With the function below I have given all the way:

pathTotal = Plus @@ partialPath


$27$

I am wanting to subdivide all the path into 300 equal parts.

pathTotal/300


$0.09$

The function below describes the percentage of each part of the path with respect to the total path: $9.5/27 = 0.351852$
$6.3/27 = 0.233333$
$11.2/27 = 0.414815$

porcentPath = {#/pathTotal} & /@ partialPath
Plus @@ porcentPath


$\left( \begin{array}{c} 0.351852 \\ 0.233333 \\ 0.414815 \\ \end{array} \right)$

${1.}$

I intended to use these percentages to try to obtain the value of $0.9$ obtained with pathTotal/300. $105.556$ divisions for Step1
$70$ divisions for Step2
$124.444$ divisions for Step3

subDivisions = porcentPath*300


$\left( \begin{array}{c} 105.556 \\ 70. \\ 124.444 \\ \end{array} \right)$

With that done the difference between each point and tried to use the function Subdivide to try to get the points I want to:

d = Differences[p];
Subdivide[d[[#]], First@subDivisions[[#]]] & /@ Range


But I get error

Then I round the values and I get sucess:

subDivisions2 = Round[subDivisions]


$\left( \begin{array}{c} 106 \\ 70 \\ 124 \\ \end{array} \right)$

d = Differences[p];
Subdivide[d[[#]], First@subDivisions2[[#]]] & /@ Range;


How could I do all of this in a more effective way?

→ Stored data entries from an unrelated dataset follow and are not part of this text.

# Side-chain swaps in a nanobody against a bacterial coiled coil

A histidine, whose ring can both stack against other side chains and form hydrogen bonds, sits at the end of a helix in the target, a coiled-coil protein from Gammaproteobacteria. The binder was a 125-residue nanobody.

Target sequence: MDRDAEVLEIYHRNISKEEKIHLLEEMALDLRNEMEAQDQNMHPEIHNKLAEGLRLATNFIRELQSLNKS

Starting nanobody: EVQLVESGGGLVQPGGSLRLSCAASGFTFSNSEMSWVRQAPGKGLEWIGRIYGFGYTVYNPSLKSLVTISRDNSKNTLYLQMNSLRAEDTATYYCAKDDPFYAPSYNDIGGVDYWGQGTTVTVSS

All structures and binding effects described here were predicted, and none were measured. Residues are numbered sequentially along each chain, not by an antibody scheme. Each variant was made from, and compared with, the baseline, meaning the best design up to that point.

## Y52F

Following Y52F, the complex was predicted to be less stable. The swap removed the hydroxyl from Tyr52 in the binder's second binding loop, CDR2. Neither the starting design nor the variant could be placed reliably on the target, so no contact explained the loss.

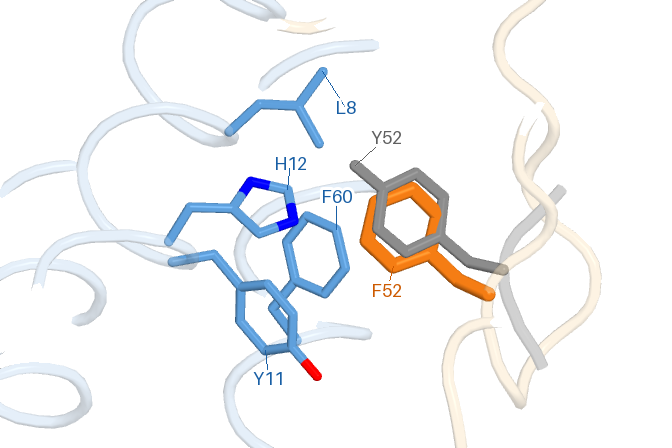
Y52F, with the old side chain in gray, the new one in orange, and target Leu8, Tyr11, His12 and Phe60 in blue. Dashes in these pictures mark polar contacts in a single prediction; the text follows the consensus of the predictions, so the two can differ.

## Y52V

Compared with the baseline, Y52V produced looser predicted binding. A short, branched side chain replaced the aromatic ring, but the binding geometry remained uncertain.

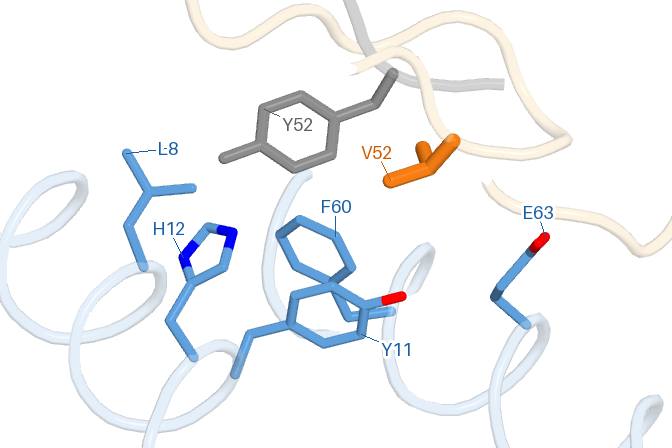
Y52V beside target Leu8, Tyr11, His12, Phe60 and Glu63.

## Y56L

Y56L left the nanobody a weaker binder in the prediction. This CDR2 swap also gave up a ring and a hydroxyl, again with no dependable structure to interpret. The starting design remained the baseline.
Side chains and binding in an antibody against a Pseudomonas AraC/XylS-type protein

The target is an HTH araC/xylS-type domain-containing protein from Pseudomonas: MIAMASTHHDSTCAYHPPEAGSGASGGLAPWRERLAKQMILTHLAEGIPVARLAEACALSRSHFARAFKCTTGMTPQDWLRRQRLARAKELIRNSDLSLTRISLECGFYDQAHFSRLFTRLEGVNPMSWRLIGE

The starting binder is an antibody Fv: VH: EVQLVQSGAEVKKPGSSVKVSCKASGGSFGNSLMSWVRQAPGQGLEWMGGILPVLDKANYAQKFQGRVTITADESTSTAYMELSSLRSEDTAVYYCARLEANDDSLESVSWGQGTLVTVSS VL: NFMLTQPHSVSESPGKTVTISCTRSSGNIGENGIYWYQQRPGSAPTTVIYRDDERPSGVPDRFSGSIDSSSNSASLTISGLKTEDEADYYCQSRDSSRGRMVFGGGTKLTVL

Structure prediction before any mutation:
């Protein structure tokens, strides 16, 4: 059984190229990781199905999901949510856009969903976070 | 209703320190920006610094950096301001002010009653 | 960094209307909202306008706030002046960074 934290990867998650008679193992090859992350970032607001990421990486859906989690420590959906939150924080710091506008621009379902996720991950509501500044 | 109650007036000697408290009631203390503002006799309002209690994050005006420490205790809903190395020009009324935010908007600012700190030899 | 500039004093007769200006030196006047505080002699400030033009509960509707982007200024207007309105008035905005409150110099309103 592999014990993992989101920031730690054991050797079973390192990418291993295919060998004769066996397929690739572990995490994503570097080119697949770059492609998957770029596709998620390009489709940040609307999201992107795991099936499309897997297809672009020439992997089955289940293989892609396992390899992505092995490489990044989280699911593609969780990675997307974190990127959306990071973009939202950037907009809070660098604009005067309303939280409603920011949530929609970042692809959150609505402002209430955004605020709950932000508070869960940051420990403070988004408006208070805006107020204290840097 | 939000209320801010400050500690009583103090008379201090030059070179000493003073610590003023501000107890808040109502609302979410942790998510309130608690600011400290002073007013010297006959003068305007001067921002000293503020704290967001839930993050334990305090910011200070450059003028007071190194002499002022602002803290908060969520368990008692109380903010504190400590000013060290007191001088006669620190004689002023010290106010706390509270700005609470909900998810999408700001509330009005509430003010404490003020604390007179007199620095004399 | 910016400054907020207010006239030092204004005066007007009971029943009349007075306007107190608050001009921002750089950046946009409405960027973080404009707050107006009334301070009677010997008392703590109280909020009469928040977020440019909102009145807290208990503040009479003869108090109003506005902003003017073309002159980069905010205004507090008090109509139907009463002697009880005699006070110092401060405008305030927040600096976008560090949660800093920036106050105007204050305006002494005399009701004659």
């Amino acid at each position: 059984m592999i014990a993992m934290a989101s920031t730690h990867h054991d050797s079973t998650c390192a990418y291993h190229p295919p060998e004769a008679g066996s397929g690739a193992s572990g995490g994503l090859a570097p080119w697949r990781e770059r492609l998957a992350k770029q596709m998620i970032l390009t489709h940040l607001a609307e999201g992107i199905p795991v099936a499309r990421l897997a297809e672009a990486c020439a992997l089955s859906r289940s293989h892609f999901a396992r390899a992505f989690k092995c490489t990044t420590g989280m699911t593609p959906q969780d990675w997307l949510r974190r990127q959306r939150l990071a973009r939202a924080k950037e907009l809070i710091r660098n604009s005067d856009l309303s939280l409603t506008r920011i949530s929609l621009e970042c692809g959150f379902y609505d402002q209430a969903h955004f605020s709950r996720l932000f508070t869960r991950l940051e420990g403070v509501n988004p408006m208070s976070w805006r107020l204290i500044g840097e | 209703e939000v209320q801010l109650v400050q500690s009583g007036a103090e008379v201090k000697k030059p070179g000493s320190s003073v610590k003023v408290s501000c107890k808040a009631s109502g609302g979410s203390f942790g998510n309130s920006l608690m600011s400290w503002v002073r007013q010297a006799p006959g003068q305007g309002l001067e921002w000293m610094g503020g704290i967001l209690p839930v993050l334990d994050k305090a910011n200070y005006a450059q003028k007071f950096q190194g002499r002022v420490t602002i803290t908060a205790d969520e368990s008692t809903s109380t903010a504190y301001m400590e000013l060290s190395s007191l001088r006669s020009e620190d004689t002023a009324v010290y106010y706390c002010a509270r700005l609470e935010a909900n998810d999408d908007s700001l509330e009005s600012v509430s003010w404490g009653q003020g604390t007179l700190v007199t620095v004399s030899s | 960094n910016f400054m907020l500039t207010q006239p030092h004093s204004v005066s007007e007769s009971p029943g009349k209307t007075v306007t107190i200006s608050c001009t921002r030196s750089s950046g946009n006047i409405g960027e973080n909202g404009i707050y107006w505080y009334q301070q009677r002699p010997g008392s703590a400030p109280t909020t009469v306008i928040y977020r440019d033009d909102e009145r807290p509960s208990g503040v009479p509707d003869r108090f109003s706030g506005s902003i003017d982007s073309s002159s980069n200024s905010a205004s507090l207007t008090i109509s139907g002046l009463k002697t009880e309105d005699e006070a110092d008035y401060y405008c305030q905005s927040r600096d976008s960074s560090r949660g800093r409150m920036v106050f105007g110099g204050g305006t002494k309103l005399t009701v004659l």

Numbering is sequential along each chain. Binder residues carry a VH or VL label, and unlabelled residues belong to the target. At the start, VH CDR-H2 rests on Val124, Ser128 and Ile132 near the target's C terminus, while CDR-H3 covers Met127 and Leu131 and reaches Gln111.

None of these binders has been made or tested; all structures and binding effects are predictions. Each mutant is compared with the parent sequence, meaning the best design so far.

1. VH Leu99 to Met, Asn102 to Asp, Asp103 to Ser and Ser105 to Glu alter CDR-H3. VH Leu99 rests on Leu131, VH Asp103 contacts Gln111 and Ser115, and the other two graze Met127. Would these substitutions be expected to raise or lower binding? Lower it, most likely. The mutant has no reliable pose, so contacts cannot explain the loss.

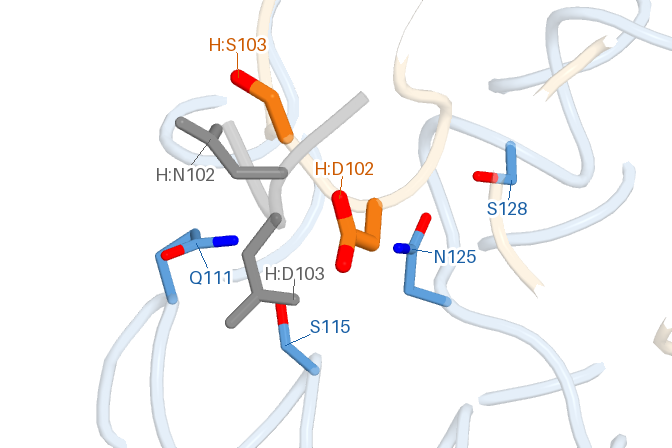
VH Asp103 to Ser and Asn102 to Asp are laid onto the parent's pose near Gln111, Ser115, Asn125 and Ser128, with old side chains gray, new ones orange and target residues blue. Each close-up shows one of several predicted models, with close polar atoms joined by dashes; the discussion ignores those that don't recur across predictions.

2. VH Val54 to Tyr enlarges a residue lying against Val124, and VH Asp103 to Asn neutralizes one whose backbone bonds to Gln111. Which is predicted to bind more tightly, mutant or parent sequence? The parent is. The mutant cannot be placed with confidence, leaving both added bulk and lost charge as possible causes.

An alternative approach using LineScaledCoordinate from GraphUtilities:

Needs["GraphUtilities"]

p = {{0, 0}, {5, 8.07774721}, {10, 4.24499363}, {20, 9.28880172}};
n = 30;
pts = LineScaledCoordinate[p, N@(#/n)] & /@ Range[0, n];

ListPlot[{p, pts}, PlotStyle -> {Blue, Directive[PointSize[Medium], Red]},
Joined -> {True, False}] Update:

Even simpler alternative is to use MeshFunctions -> {"ArcLength"}:

ListPlot[p, Joined -> True, MeshFunctions -> {"ArcLength"},
Mesh -> (n-1), MeshStyle -> Directive[Red, PointSize[Medium]]] • This answer is closer than I intend to use. Mainly in exchange of directions, where I can see the constant length of 0.9 that I wanted. – JPeter Oct 11 '16 at 3:36
• I find more informations: mathematica.stackexchange.com/questions/72427/… – JPeter Oct 11 '16 at 3:49

Perhaps something like this, except with the number of points you actually wanted:

p = {{0, 0}, {5, 8.07774721}, {10, 4.24499363}, {20, 9.28880172}};

n = 30;
partialPath =
EuclideanDistance[p[[# + 1]], p[[#]]] & /@ Range[Length[p] - 1] // N;
nparts = n*partialPath/Total[partialPath] // Round;
check = TrueQ[n == Total@nparts]

s1 = Table[
Subdivide[p[[i, 1]], p[[i + 1, 1]], nparts[[i]]], {i, 1,
Length[p] - 1}];
s2 = Table[
Subdivide[p[[i, 2]], p[[i + 1, 2]], nparts[[i]]], {i, 1,
Length[p] - 1}];
s = Transpose[{Flatten@s1, Flatten@s2}];

Graphics[{Blue, PointSize[0.02], Point[s],
Red, PointSize[0.02], Point[p]}]


The list s will contain some redundant points. One way to remove the redundancy is to use s = Union[s]. A side effect of Union, however, is that it returns a sorted list. The redundant points are given by p[[2;;-2]] so they could be removed using DeleteCases`.